**Task item:**
Transcribe exactly the line that contains "Alanine in place of Tyr110, with" and each line that comes after it in the material, the last line included, and nothing more.

**Source data:**
=== Begin Enclosure ===

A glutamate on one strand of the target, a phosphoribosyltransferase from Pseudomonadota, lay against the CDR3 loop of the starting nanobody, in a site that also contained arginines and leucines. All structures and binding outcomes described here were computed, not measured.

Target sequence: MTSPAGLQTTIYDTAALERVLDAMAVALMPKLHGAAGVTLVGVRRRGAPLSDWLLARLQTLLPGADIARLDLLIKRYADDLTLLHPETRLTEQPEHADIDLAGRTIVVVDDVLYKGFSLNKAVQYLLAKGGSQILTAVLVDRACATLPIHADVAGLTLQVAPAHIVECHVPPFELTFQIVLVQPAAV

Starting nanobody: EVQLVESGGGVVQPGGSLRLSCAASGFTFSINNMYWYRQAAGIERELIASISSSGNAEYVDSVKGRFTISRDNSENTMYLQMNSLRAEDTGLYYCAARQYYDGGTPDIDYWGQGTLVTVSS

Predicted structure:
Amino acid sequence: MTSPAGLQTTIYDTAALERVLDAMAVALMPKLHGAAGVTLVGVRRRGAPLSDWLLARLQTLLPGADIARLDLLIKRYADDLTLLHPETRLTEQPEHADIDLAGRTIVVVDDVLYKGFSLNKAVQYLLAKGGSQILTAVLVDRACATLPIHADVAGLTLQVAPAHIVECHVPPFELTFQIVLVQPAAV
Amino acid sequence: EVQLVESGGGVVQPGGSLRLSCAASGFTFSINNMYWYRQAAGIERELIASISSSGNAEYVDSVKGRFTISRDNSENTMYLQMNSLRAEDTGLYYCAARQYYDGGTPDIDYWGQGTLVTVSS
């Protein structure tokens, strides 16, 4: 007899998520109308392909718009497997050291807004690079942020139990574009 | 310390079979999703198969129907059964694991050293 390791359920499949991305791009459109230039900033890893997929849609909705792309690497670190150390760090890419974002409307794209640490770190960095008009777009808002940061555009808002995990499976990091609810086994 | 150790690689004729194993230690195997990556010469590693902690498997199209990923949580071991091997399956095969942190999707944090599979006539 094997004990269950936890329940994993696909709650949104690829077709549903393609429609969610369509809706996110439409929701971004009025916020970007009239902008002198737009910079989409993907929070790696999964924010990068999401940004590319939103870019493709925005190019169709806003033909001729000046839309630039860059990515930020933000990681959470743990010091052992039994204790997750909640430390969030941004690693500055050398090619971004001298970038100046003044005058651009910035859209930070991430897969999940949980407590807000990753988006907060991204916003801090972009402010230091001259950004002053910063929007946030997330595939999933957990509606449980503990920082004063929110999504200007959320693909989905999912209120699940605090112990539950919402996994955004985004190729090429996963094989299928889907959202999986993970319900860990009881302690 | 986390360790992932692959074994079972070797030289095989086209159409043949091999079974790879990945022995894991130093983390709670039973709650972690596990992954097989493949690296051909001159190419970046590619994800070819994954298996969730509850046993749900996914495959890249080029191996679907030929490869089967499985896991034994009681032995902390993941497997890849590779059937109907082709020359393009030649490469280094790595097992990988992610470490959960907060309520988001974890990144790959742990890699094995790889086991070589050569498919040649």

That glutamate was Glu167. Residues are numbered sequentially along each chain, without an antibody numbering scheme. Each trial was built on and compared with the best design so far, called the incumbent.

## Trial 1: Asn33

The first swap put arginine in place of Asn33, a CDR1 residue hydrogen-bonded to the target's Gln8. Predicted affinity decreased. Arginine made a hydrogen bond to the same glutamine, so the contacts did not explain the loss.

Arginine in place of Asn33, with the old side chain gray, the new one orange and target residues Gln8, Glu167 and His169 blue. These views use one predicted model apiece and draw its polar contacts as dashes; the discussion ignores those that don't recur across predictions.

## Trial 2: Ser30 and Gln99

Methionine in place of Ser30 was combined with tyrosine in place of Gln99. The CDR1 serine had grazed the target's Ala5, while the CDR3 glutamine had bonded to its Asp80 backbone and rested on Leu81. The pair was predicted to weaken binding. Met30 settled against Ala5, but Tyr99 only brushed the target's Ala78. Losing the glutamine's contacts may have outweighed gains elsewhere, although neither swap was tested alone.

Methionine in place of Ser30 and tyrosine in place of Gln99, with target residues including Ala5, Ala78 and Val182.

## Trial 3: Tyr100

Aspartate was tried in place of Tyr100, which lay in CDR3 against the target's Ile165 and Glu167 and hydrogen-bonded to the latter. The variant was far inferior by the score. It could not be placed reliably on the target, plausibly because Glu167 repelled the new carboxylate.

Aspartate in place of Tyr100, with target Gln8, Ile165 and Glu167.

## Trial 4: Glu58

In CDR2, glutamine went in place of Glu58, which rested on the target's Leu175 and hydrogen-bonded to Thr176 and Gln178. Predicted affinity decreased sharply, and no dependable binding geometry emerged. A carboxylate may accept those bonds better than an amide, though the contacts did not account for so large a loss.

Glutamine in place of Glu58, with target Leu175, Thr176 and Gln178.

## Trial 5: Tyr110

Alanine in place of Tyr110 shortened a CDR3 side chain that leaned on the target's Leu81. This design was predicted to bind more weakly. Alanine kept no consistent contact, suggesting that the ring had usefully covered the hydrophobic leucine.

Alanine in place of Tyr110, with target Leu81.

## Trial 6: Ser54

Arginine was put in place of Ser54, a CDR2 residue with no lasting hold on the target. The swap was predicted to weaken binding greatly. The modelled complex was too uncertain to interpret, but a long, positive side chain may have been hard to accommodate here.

=== End Enclosure ===

**Expected answer:**
Alanine in place of Tyr110, with target Leu81.

## Trial 6: Ser54

Arginine was put in place of Ser54, a CDR2 residue with no lasting hold on the target. The swap was predicted to weaken binding greatly. The modelled complex was too uncertain to interpret, but a long, positive side chain may have been hard to accommodate here.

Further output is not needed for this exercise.